> **What is needed**
Please retype the data that follows, starting at the line containing "Valine was introduced" and stopping after the last line.

(Records from a data source)
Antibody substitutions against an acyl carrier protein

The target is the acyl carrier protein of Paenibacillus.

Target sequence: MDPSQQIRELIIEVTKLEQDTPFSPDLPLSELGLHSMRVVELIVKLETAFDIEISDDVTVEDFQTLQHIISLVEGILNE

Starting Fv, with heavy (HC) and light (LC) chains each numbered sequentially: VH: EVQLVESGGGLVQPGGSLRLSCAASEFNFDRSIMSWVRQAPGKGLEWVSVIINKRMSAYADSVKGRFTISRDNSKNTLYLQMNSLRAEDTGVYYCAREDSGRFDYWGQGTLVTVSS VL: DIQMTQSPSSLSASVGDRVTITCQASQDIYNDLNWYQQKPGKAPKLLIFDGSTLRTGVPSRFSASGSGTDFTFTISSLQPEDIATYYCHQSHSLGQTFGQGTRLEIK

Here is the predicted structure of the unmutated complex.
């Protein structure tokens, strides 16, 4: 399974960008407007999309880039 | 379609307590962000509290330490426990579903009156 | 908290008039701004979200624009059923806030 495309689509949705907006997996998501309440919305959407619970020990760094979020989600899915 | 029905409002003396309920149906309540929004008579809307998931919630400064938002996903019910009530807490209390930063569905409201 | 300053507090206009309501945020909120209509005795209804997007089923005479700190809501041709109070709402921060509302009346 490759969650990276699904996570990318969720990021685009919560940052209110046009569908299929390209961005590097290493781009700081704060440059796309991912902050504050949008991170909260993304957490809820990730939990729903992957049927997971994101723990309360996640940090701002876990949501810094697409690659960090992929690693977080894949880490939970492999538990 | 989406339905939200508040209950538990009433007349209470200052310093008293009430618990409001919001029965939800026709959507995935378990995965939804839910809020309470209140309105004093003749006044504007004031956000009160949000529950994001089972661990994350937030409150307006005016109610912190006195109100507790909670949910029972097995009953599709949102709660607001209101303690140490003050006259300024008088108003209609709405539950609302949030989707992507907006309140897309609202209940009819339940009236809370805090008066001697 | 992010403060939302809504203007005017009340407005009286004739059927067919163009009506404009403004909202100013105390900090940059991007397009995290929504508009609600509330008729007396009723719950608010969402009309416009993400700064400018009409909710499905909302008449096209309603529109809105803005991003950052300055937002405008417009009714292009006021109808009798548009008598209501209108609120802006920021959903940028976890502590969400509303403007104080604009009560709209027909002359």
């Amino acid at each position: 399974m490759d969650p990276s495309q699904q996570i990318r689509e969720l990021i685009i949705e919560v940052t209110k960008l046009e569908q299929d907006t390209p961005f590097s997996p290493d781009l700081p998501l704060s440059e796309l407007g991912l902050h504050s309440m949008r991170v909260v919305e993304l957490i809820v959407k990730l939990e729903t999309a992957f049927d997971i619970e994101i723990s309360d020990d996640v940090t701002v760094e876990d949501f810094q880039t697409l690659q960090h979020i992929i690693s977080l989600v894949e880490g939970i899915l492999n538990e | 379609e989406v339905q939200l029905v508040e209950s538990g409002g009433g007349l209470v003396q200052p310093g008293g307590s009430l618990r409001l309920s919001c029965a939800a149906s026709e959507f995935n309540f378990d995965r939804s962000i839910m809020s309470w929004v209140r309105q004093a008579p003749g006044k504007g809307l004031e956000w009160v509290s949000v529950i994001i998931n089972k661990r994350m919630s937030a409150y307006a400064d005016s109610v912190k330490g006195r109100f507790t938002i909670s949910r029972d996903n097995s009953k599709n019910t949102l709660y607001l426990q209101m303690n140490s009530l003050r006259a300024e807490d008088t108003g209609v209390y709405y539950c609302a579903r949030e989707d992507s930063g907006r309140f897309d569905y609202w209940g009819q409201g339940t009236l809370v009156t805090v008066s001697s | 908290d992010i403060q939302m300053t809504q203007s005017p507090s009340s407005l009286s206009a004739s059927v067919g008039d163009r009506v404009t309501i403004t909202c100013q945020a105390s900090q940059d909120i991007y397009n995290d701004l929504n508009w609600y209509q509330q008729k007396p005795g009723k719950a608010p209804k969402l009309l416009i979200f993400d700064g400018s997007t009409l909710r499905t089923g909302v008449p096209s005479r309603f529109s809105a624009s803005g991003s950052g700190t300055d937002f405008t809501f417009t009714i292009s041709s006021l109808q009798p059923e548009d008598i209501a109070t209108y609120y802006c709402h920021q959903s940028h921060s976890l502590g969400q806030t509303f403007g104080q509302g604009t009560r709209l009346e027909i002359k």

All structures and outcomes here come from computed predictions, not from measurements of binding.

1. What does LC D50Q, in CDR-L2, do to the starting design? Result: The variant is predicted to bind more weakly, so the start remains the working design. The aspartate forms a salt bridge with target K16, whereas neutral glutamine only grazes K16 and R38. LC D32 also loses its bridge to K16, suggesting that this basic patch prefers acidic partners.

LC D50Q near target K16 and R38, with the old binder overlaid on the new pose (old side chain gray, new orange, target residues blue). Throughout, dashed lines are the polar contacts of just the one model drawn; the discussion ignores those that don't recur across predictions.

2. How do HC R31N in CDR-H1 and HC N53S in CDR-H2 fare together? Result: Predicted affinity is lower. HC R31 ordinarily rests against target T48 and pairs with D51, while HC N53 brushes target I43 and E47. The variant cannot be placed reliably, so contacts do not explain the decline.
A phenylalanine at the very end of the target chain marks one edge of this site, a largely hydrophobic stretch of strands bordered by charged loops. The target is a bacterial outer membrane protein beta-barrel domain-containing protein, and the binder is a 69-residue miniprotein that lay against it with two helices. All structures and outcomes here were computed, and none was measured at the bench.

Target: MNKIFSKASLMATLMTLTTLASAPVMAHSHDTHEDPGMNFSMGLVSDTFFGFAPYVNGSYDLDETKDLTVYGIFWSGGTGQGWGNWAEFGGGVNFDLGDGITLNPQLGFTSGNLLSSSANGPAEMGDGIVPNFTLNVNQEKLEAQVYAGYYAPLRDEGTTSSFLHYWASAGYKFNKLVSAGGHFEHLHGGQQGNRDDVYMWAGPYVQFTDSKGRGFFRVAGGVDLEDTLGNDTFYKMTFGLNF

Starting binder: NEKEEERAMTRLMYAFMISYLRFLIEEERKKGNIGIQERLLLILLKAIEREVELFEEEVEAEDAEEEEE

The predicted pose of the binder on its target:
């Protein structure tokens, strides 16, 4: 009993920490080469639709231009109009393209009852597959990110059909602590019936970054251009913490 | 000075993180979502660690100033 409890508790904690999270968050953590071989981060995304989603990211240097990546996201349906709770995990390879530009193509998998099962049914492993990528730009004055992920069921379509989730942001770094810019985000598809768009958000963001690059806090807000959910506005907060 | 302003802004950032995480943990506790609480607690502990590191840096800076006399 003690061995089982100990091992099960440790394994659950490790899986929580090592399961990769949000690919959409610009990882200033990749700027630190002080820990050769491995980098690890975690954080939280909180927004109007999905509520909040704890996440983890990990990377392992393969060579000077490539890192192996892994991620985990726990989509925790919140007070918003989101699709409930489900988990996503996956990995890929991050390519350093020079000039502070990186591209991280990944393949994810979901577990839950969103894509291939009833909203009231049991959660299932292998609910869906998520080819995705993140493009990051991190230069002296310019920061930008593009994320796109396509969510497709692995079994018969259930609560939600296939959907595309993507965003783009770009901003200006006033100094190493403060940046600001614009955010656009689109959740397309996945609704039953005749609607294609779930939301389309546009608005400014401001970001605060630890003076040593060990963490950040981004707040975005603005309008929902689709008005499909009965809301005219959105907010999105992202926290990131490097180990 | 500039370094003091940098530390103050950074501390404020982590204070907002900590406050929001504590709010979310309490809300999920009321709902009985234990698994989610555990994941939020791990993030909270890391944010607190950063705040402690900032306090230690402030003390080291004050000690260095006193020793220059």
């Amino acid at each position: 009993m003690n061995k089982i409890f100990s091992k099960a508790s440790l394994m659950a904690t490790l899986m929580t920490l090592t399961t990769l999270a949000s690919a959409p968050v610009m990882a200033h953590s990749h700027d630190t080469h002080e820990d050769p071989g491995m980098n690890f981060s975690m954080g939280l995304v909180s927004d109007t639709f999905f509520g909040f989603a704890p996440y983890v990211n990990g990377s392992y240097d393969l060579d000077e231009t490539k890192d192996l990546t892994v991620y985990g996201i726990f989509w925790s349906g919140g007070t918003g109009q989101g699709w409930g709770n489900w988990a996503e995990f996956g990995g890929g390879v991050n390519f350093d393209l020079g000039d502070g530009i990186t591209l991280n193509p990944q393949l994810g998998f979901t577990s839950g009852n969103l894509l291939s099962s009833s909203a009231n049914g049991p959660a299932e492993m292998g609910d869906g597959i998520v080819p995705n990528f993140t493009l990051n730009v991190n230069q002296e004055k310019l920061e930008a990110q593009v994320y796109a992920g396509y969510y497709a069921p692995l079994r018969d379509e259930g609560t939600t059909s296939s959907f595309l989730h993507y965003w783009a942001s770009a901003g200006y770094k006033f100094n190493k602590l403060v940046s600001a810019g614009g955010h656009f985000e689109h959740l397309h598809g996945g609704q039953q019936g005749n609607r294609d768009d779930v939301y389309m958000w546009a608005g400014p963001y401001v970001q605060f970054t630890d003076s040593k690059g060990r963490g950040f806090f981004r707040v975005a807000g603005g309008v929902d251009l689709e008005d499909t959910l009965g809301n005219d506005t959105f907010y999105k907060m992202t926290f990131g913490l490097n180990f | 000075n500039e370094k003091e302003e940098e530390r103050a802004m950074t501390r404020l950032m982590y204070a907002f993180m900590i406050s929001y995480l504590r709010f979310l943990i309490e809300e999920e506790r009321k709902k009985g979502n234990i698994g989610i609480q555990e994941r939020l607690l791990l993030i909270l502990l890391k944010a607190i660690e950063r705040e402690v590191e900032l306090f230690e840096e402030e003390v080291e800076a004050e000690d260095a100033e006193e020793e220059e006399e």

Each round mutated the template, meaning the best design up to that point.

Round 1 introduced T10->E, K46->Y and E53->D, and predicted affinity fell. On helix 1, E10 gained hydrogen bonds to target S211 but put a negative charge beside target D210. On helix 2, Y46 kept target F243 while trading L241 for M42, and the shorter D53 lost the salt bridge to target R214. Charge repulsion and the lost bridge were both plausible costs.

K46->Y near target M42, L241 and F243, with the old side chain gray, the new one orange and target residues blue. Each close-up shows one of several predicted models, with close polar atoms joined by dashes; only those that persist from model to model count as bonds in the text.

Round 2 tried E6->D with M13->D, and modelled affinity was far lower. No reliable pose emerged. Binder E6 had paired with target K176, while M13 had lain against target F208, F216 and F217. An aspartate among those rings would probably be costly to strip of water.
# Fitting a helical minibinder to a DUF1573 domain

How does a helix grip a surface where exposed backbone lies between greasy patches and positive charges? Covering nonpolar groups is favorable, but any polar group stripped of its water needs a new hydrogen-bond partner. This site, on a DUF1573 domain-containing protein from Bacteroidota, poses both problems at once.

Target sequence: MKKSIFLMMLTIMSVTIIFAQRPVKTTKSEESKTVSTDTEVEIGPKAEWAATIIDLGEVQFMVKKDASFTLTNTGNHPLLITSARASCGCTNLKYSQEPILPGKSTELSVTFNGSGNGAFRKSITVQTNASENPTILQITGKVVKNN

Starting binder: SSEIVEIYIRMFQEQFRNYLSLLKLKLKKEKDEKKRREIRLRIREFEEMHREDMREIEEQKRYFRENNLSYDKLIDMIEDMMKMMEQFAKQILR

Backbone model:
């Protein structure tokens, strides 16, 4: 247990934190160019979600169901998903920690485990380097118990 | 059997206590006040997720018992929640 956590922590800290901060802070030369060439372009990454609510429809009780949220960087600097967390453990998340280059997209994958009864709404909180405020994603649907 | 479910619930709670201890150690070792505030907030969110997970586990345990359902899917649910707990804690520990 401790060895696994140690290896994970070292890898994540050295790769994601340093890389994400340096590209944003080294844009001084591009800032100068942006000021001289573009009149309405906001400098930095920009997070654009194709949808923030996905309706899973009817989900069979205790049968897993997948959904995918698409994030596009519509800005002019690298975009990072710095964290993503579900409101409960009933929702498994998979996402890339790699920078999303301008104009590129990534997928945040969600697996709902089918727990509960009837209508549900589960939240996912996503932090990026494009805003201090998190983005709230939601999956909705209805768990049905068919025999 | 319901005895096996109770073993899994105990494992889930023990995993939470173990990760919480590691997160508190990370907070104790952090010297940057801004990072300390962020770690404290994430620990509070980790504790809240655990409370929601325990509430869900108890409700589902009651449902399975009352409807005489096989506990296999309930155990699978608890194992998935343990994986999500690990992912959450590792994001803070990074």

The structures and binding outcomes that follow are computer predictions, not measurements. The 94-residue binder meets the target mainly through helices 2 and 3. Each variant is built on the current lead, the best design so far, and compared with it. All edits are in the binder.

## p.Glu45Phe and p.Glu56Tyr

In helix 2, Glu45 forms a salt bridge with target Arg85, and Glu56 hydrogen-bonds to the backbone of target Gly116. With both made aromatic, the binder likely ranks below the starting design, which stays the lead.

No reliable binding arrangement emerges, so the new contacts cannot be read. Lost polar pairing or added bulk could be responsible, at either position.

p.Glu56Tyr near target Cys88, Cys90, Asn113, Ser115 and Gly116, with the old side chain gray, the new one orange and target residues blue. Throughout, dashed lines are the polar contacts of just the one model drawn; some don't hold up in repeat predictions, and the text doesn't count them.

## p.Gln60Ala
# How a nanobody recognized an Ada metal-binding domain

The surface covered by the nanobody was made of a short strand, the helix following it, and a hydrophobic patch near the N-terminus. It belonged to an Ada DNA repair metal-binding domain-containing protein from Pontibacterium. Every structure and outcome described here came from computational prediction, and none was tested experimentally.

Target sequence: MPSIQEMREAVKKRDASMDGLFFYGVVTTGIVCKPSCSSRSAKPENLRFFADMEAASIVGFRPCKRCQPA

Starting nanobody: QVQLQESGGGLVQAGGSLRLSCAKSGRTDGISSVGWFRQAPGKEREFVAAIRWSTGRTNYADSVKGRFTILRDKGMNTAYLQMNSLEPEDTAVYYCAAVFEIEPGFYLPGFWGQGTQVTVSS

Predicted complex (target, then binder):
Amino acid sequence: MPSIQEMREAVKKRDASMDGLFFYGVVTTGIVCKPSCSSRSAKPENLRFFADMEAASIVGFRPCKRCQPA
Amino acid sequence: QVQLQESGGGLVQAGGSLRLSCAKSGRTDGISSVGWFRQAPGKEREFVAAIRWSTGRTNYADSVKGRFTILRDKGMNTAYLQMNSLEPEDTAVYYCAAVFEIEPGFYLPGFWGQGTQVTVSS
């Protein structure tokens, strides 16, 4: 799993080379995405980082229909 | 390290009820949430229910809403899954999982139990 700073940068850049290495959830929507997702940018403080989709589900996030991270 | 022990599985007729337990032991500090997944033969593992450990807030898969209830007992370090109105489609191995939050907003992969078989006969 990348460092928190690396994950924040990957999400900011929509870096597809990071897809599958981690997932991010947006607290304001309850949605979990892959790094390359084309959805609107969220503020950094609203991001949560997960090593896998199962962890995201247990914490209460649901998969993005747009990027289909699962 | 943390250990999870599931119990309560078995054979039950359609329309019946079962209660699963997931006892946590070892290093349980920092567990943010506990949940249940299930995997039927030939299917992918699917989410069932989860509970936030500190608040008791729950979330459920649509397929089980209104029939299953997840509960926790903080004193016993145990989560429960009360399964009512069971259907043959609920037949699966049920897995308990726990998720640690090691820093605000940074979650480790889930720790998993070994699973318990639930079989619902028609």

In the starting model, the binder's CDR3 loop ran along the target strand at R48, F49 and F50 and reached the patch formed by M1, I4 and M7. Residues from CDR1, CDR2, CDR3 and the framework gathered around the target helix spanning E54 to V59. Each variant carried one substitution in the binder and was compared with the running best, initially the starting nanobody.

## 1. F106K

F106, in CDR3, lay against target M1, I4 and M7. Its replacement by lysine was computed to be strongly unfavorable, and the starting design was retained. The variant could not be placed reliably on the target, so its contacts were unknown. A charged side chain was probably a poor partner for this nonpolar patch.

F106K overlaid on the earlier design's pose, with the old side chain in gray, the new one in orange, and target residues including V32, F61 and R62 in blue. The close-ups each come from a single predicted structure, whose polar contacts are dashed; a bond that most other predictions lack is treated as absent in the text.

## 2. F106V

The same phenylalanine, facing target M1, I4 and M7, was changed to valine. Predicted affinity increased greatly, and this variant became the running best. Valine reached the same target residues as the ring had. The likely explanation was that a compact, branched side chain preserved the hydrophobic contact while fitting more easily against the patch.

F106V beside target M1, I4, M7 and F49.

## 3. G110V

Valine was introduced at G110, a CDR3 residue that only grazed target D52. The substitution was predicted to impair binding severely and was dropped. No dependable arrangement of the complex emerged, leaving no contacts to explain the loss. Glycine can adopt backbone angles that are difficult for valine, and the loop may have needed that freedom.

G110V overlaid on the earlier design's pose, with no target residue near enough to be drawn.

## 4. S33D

> **Answer to the problem**
Valine was introduced at G110, a CDR3 residue that only grazed target D52. The substitution was predicted to impair binding severely and was dropped. No dependable arrangement of the complex emerged, leaving no contacts to explain the loss. Glycine can adopt backbone angles that are difficult for valine, and the loop may have needed that freedom.

G110V overlaid on the earlier design's pose, with no target residue near enough to be drawn.

## 4. S33D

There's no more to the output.